I was so young, but I wish I'd known to look for signs from her. I have no doubt she gave me many.

Sunday, August 05, 2007

Marine and Sandra

Yesterday afternoon I sat relaxing in a speedboat watching someone try waterskiing for the first time. Her name was Sandra, and waterskiing wasn't her only adventure: She had flown here from Paris last week, chaperoning ten French teenage exchange students on a three-week jaunt.

Marine, one of the students, is staying with my daughter and granddaughter. Sandra speaks perfect, almost unaccented English, but Marine is still learning.

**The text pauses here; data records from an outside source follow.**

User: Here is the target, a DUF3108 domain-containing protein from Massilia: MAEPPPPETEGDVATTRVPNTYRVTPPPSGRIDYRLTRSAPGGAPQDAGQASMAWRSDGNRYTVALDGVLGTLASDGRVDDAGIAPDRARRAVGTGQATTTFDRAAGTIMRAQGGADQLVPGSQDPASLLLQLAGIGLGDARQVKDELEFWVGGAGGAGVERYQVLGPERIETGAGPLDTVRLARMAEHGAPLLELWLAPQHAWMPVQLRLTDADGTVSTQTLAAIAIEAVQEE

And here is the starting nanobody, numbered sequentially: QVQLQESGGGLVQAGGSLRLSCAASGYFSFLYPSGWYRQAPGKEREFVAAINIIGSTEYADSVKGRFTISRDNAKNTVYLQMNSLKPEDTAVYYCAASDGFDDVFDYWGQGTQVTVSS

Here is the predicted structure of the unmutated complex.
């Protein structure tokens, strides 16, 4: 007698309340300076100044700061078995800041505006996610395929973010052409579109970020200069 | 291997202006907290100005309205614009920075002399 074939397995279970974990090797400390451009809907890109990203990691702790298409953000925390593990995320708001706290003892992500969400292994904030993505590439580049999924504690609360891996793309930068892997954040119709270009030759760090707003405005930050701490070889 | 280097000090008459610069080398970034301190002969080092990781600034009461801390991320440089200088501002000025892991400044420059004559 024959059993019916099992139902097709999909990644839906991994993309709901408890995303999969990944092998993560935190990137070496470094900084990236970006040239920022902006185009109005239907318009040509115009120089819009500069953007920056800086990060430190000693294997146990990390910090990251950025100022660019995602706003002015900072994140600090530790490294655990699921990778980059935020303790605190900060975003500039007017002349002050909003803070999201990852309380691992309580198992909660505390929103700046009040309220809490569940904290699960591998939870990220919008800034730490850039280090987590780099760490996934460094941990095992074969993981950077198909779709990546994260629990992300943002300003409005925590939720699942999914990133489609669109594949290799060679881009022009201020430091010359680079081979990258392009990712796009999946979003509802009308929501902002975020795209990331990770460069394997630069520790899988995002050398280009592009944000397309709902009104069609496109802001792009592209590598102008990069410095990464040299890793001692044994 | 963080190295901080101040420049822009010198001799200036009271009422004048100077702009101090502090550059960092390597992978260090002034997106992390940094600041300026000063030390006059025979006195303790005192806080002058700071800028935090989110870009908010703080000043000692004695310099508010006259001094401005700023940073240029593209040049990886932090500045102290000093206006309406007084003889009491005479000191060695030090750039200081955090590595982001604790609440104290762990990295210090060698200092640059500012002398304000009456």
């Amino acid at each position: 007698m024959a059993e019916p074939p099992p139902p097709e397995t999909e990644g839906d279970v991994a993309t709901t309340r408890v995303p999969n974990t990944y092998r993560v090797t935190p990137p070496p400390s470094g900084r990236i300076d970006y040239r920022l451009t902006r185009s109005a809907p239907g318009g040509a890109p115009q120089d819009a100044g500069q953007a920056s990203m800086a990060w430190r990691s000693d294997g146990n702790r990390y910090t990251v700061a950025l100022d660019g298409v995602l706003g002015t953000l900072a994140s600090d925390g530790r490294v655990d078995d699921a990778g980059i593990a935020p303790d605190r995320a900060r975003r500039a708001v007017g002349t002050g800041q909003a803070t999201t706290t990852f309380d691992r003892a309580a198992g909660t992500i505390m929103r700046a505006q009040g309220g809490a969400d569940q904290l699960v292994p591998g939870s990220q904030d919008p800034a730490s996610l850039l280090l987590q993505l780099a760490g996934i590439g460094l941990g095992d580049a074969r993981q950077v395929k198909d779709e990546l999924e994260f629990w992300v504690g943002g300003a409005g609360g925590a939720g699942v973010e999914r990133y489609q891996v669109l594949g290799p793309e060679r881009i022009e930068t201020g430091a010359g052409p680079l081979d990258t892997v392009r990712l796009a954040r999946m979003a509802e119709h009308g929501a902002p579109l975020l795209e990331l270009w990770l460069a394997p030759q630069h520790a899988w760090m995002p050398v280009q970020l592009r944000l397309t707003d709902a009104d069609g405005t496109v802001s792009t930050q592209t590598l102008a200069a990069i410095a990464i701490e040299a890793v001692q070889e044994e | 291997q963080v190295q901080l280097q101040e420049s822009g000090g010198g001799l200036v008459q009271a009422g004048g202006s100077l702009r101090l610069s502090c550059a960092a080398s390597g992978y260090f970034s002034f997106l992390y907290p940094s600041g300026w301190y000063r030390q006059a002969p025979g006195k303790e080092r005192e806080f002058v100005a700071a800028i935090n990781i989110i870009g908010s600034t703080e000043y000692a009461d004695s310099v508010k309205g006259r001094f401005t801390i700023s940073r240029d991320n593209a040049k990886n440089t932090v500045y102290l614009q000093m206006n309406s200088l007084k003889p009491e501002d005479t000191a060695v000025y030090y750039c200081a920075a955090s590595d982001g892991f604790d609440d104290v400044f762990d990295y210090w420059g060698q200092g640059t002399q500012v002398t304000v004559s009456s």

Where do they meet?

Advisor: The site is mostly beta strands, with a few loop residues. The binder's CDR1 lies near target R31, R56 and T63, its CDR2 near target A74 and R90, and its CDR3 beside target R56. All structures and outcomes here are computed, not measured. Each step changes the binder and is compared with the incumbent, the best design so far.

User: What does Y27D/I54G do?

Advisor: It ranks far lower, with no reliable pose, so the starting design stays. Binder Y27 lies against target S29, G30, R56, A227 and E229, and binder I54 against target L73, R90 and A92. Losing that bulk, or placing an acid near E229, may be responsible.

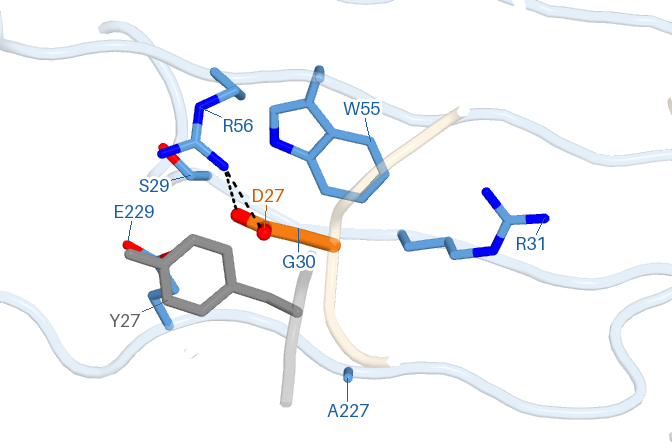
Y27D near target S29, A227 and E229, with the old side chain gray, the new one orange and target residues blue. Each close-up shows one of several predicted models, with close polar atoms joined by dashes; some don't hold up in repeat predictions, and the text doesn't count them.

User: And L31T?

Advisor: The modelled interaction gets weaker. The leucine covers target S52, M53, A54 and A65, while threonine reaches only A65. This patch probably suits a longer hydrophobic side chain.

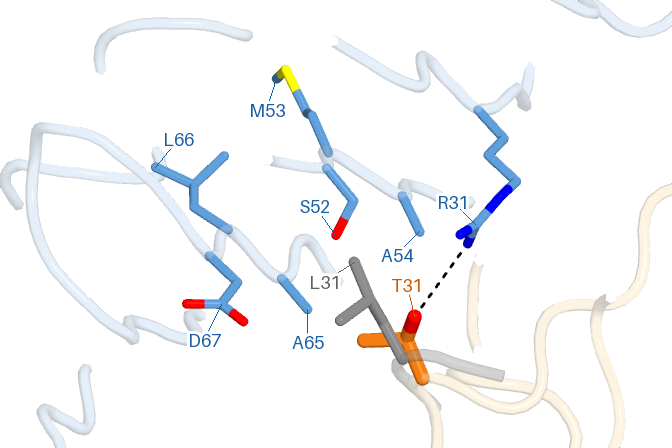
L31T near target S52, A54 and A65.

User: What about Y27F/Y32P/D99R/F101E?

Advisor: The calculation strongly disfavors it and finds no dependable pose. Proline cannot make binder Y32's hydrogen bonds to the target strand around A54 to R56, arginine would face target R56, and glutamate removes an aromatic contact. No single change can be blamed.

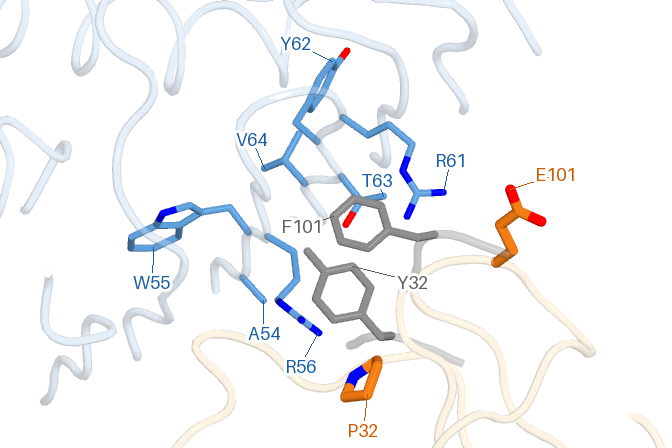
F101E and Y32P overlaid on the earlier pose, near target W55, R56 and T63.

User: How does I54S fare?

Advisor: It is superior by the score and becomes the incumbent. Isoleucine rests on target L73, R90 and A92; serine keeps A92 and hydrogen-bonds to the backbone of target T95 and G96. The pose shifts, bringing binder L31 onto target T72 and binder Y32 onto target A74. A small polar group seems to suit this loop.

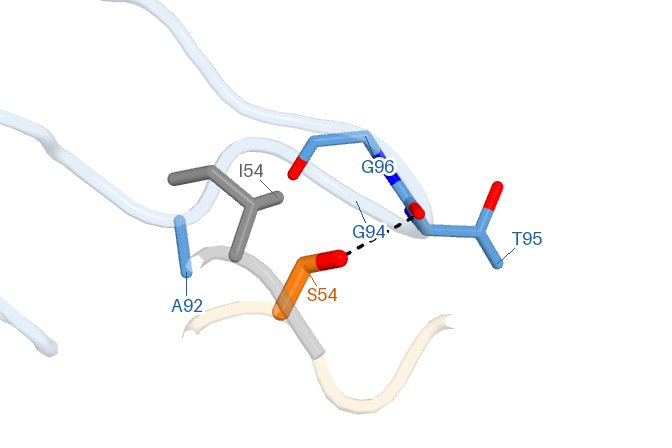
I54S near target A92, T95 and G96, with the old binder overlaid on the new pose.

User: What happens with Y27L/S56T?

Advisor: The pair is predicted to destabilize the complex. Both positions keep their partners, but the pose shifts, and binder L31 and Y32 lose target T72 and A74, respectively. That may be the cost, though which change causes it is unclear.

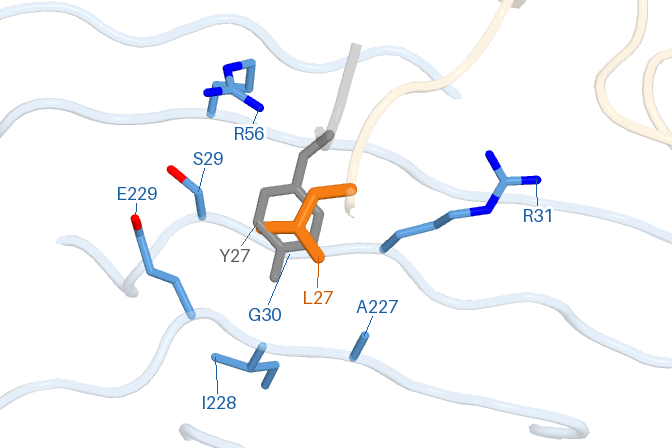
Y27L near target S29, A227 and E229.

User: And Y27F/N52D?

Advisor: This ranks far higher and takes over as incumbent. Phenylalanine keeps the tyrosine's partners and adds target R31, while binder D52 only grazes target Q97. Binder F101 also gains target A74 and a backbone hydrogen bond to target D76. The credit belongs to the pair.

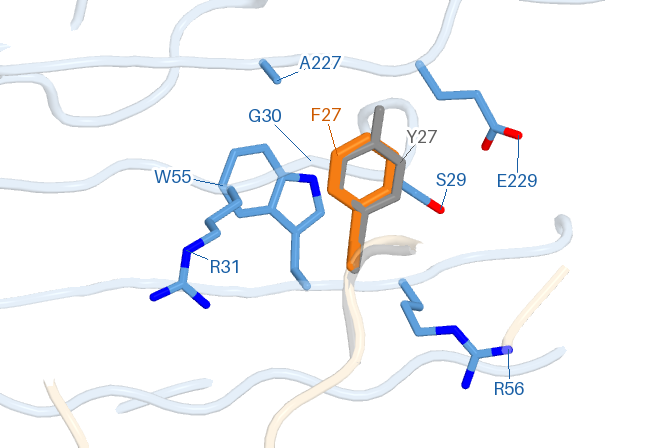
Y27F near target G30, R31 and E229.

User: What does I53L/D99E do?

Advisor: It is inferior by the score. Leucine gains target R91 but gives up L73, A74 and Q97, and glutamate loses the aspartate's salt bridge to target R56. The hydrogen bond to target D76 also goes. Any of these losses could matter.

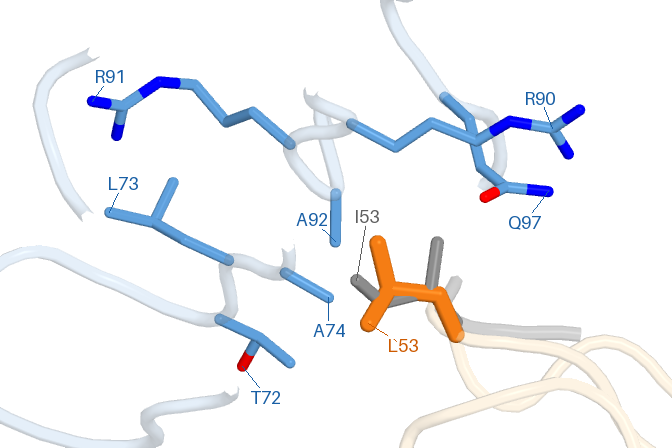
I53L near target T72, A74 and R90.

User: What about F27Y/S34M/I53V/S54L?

My daughter, granddaughter, and I are no help whatsoever. In typical American fashion, we speak only English—and not always perfectly.

I could never have been an exchange student. I would have loved to have gone to Europe, but only with my parents and at least two of my best friends. And maybe my French-speaking grandmother. Even recently, my idea of a big adventure was my weekend at Yale: three days in another state with 250 people I didn't know, all of whom spoke English.

I look at Marine and Sandra and wonder who is braver—the 16-year-old or the 20-something responsible for ten 16-year-olds?

Sandra's first attempt to get up on water skis ended within seconds. I learned to waterski in my twenties, too. It took me all afternoon. Poor Joe—over and over again he'd hit the throttle, and over and over again I'd bomb out. He suggested we go home and try another time. But I refused to leave the lake until I succeeded. It was embarrassing . . . the sun low in the sky, strangers on the shore (with thick New York accents) yelled, "You can do it, kid!!" Kid eventually did it.

Now Sandra is about to try for the second time. Chuck reminds her that the most important thing is not to bend your elbows, and Liz and I echo him: "Don't bend your elbows!" I wish I'd had this Greek chorus—indeed, this good teacher—30-odd years ago, when I was learning.

Liz and Marine are constantly firing digital cameras on either side of me. I feel as though I somehow got stuck in the middle of the paparazzi. "Okay!" Sandra calls from the water, her voice only somewhat tentative. Chuck hits the throttle, the boat surges forward—and Sandra is UP! I give her the most American of cheers: You go, girl!!